The Visual Development Unit
Our research aims to understand how the eye and visual brain develop in babies and young children, both in typical and atypical development.
- The VDU has developed behavioural, EEG, brain imaging, and optical methods to characterize milestones of typical visual development in infants and young children, in particular the onset of cortical systems for vision and visual cognition.These measures have been used to assess infants and children who show severe early cortical visual impairment (CVI) or less disabling problems such as squint, lazy eye, and poor visual attention.
- We have studied in both genetic and acquired developmental disorders, such as Down’s Syndrome, Williams Syndrome, Autism, Developmental Coordination Disorder, and the results of premature birth or perinatal brain injury.Many of our studies go beyond basic measures of eyesight to perceptual, cognitive, and visuomotor abilities, to study how children come to understand what they see, and use it effectively to guide their actions.
- We have collaborated with many groups worldwide, and currently work with the PLING project in University of California San Diego, the Dolphin project on dietary supplement for at risk infants in the Oxford University Department of Paediatrics, and groups in Italy and the Netherlands who are applying our testing methods.
- The main goal of the VDU has always been to provide safe and enjoyable infant and child-friendly methods for diagnosing visual and visuo-cognitive problems, so that we can devise appropriate treatment, rehabilitation and education can be provided for all children.
History of the Visual Development Unit
- The Visual Development Unit (VDU) has a long history as one of the world’s leading centres for research on human visual development. It was started by Jan Atkinson and Oliver Braddick in Cambridge University in the 1970s, with continuous support from the Medical Research Council from 1976 to 2011 including five successive five-year programme grants.

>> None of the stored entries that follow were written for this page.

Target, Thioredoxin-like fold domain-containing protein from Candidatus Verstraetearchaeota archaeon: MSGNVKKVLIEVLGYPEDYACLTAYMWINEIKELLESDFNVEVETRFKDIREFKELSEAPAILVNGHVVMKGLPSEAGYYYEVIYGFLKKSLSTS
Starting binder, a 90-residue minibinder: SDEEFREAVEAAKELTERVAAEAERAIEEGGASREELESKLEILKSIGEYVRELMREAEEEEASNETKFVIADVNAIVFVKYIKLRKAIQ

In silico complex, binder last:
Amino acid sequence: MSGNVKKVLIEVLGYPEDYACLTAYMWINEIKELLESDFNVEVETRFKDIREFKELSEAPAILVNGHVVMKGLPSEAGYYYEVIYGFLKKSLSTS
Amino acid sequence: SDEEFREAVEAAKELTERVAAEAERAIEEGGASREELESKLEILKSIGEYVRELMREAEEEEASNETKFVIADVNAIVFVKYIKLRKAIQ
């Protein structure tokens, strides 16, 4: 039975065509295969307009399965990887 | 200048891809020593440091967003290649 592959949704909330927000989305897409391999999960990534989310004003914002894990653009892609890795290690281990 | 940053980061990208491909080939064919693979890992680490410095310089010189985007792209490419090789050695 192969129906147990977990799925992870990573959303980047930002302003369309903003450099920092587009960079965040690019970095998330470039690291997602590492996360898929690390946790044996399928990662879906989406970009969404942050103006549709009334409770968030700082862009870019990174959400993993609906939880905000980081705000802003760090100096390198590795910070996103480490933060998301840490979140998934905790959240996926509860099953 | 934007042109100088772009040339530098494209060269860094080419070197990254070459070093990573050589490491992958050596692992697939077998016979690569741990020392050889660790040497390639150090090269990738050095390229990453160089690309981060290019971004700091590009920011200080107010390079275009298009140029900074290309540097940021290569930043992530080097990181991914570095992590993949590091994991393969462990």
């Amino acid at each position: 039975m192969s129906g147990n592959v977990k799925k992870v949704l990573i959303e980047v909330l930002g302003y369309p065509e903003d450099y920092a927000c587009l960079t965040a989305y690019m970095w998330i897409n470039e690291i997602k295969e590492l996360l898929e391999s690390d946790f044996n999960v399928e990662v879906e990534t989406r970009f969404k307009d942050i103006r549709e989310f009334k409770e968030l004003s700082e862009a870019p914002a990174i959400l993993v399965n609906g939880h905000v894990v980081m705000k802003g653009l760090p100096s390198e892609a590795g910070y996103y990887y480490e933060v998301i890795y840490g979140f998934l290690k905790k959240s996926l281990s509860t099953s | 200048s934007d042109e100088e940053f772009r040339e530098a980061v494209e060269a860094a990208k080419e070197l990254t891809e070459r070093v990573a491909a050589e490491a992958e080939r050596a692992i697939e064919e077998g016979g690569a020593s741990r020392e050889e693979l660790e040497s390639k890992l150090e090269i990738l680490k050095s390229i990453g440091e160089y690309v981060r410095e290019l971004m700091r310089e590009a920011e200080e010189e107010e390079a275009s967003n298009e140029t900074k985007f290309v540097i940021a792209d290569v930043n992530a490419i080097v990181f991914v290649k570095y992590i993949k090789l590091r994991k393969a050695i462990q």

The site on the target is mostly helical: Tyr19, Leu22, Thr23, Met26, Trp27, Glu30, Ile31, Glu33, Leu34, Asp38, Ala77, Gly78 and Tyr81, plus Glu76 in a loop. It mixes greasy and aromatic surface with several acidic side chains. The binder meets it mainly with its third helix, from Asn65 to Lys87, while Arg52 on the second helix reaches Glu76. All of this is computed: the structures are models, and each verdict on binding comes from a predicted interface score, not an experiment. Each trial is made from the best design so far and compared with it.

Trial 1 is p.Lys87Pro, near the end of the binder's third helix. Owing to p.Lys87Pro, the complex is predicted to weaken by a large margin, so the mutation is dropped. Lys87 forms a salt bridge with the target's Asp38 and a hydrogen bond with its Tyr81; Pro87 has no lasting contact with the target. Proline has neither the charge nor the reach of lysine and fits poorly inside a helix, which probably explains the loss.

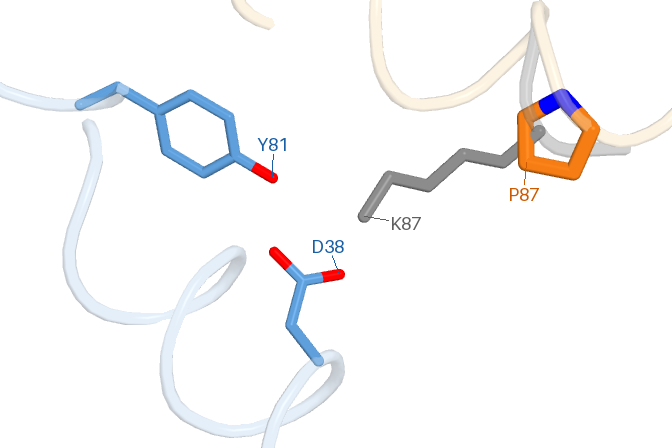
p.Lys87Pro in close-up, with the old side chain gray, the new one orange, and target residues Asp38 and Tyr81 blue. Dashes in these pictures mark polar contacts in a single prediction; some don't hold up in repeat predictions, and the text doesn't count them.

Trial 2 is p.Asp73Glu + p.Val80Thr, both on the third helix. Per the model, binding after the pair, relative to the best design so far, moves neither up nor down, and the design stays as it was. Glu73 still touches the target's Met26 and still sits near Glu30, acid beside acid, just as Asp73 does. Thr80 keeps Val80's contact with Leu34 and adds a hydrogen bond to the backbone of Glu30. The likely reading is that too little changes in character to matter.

- The VDU moved to University College London (UCL) in 1993 where Jan Atkinson and Oliver Braddick were appointed to chairs.

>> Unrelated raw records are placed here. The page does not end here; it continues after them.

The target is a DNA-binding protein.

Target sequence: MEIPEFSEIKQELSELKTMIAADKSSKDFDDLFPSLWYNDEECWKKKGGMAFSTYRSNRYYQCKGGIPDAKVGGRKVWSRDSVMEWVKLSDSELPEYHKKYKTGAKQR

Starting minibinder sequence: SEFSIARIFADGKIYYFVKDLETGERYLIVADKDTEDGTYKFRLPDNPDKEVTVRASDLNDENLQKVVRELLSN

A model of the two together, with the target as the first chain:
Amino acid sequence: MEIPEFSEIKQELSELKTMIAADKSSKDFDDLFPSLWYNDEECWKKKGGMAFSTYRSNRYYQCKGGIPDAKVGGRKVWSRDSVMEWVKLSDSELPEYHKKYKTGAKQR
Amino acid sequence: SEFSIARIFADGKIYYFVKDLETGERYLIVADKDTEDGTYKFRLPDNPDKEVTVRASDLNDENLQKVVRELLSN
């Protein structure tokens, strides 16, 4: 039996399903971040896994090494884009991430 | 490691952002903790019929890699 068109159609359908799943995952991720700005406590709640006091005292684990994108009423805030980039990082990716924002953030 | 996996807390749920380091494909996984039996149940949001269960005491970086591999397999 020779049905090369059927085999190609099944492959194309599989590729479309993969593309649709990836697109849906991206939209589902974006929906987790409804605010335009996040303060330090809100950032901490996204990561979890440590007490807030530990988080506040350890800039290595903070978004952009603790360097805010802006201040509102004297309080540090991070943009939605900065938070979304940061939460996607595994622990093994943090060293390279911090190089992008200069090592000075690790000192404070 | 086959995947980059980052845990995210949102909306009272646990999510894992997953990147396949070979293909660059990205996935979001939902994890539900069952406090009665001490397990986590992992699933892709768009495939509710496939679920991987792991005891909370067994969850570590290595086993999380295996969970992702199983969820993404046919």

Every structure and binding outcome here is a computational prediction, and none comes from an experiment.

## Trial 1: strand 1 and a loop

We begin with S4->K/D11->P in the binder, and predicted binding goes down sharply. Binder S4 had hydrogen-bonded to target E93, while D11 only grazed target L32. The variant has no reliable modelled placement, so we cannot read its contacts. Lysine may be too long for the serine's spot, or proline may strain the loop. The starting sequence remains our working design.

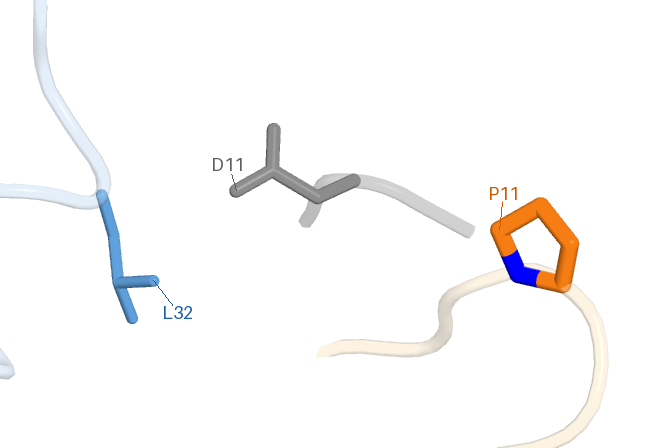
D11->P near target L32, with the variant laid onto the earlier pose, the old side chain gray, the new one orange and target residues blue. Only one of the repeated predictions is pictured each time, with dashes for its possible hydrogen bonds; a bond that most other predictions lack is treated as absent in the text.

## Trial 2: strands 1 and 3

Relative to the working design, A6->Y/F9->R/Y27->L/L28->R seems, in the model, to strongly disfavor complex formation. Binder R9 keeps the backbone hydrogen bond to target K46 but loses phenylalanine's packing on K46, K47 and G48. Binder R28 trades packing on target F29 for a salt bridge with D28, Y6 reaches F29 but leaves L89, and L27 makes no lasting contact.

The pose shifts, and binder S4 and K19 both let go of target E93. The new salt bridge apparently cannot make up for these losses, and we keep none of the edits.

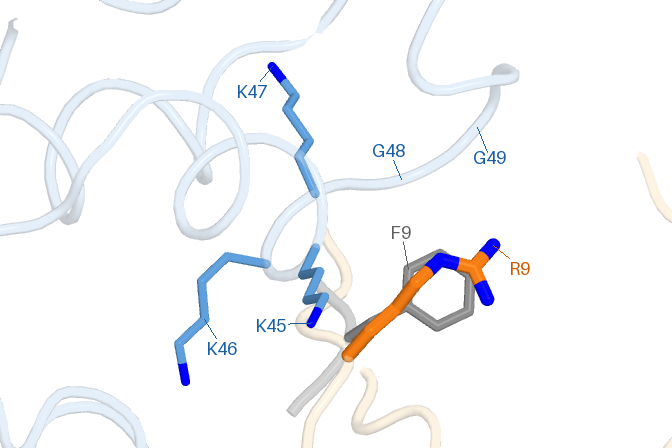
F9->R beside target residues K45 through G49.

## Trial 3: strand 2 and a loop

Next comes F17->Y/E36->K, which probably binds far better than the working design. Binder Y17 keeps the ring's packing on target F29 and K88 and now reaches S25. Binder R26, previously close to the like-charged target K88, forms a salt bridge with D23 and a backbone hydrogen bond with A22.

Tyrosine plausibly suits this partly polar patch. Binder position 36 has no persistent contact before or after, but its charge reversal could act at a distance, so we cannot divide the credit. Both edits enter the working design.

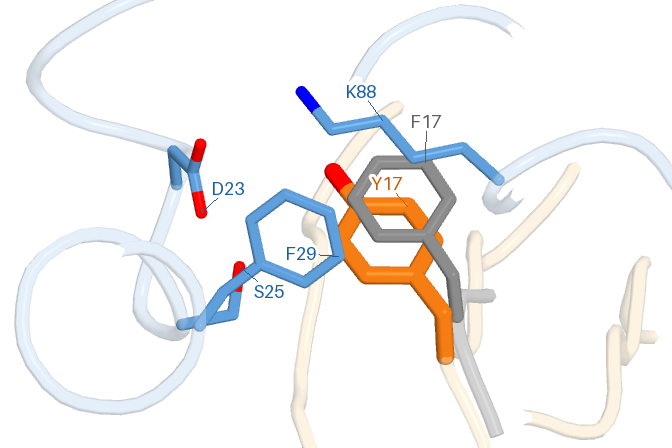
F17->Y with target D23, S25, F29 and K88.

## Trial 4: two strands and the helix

- A second Unit was set up in Oxford University in 2003, following Professor Braddick’s appointment as Head of Experimental Psychology in Oxford. Professor Jan Atkinson continued as the director of the VDU in UCL, she also became UCL’s first Pro-Provost for North America and the first UCL Ambassador for Athena Swan, supporting women’s academic careers in science.
- Dr John Wattam Bell, joined the VDU in 1980 and became the Unit’s third Principal Investigator. He took over running the VDU in 2011 when Jan Atkinson and Oliver Braddick became Emeritus Professors. The VDU team in UCL Psychology and Language Sciences (PaLS) linked up with the Child Vision Lab (CVL) in the UCL Institute of Ophthalmology, with joint projects and students and Jan Atkinson and Oliver Braddick playing a collaborative, advisory and mentoring role for researchers in both groups.
- Following John’s untimely death in December 2013, Profs Atkinson and Braddick took over supervision of John’s students, and remain committed to research of the groups in both the CVL and PaLS.